Items listed in a dataset:
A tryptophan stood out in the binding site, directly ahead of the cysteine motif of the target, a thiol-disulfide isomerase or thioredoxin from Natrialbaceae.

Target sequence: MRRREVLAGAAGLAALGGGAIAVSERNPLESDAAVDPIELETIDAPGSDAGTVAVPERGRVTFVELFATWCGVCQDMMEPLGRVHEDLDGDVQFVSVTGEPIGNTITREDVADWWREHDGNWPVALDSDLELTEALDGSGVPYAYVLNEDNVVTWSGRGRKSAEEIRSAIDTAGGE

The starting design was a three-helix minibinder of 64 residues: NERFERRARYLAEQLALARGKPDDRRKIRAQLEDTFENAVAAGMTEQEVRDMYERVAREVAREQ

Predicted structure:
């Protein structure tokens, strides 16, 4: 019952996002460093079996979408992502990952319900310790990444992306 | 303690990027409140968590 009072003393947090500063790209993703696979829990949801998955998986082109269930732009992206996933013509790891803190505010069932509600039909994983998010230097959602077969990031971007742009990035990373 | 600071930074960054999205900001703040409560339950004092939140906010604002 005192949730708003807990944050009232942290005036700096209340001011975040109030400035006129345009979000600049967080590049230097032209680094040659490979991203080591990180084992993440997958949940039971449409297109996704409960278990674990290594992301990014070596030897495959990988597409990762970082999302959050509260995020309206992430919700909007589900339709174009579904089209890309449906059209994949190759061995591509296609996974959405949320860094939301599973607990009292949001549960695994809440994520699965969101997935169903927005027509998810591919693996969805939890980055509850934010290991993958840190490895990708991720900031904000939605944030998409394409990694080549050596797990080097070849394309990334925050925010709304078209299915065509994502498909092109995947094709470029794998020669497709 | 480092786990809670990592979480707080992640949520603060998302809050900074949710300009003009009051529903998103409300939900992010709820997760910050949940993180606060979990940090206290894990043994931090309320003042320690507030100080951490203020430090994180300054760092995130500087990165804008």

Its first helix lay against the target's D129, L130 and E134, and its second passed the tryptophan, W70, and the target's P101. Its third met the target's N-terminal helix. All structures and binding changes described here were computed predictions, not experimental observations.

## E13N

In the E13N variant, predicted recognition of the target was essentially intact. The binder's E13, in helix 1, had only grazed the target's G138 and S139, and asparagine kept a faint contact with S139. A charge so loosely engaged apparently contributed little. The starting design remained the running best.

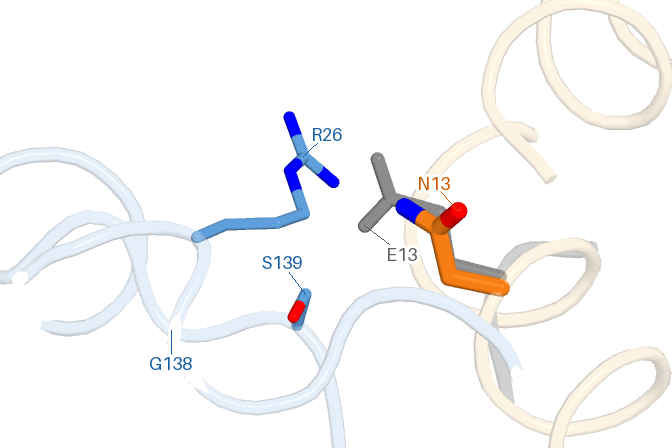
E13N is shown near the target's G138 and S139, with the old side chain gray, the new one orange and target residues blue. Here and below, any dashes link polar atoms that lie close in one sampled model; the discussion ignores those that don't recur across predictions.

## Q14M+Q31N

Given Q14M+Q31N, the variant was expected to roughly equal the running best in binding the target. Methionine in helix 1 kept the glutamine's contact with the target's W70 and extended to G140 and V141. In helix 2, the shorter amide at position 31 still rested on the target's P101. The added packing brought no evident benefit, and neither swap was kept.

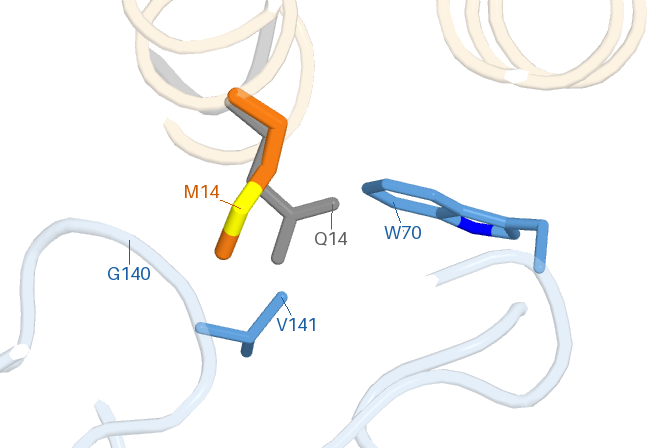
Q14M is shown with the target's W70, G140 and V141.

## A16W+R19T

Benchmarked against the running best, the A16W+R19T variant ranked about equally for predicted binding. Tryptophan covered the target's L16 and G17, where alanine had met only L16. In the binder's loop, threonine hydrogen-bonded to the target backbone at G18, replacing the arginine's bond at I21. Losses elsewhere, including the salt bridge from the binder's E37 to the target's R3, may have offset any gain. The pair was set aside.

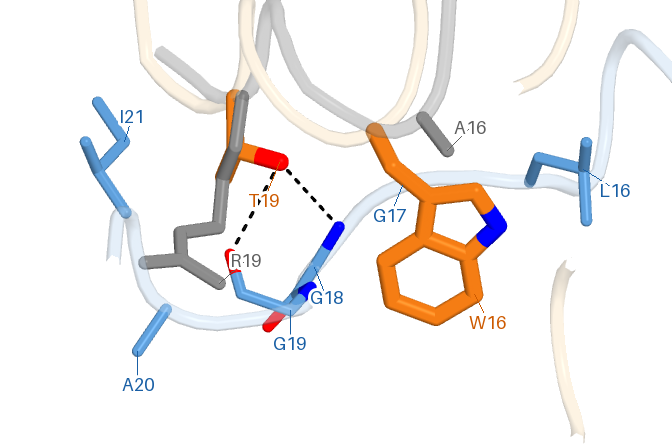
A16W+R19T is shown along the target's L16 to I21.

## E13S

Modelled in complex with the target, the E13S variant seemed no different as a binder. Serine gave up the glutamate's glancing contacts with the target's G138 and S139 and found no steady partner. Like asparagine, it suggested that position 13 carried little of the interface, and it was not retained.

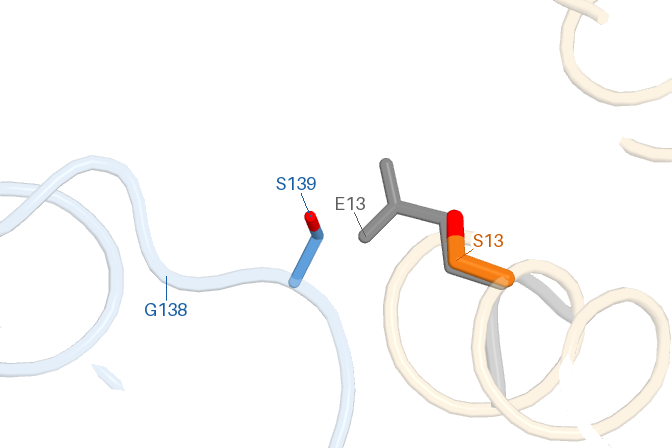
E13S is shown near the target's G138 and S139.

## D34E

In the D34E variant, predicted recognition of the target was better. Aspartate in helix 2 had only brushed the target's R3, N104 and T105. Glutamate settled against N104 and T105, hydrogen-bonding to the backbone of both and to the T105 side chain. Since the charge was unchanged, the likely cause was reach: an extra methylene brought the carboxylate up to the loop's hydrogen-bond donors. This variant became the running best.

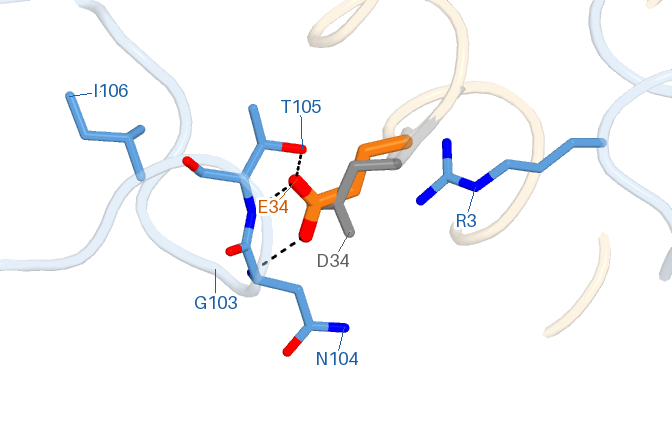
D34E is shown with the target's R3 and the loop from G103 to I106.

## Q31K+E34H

ASSIGNMENT: Find the lines in the records that contain the word "shown", then copy every one of them.

FINAL ANSWER:
E13N is shown near the target's G138 and S139, with the old side chain gray, the new one orange and target residues blue. Here and below, any dashes link polar atoms that lie close in one sampled model; the discussion ignores those that don't recur across predictions.
Q14M is shown with the target's W70, G140 and V141.
A16W+R19T is shown along the target's L16 to I21.
E13S is shown near the target's G138 and S139.
D34E is shown with the target's R3 and the loop from G103 to I106.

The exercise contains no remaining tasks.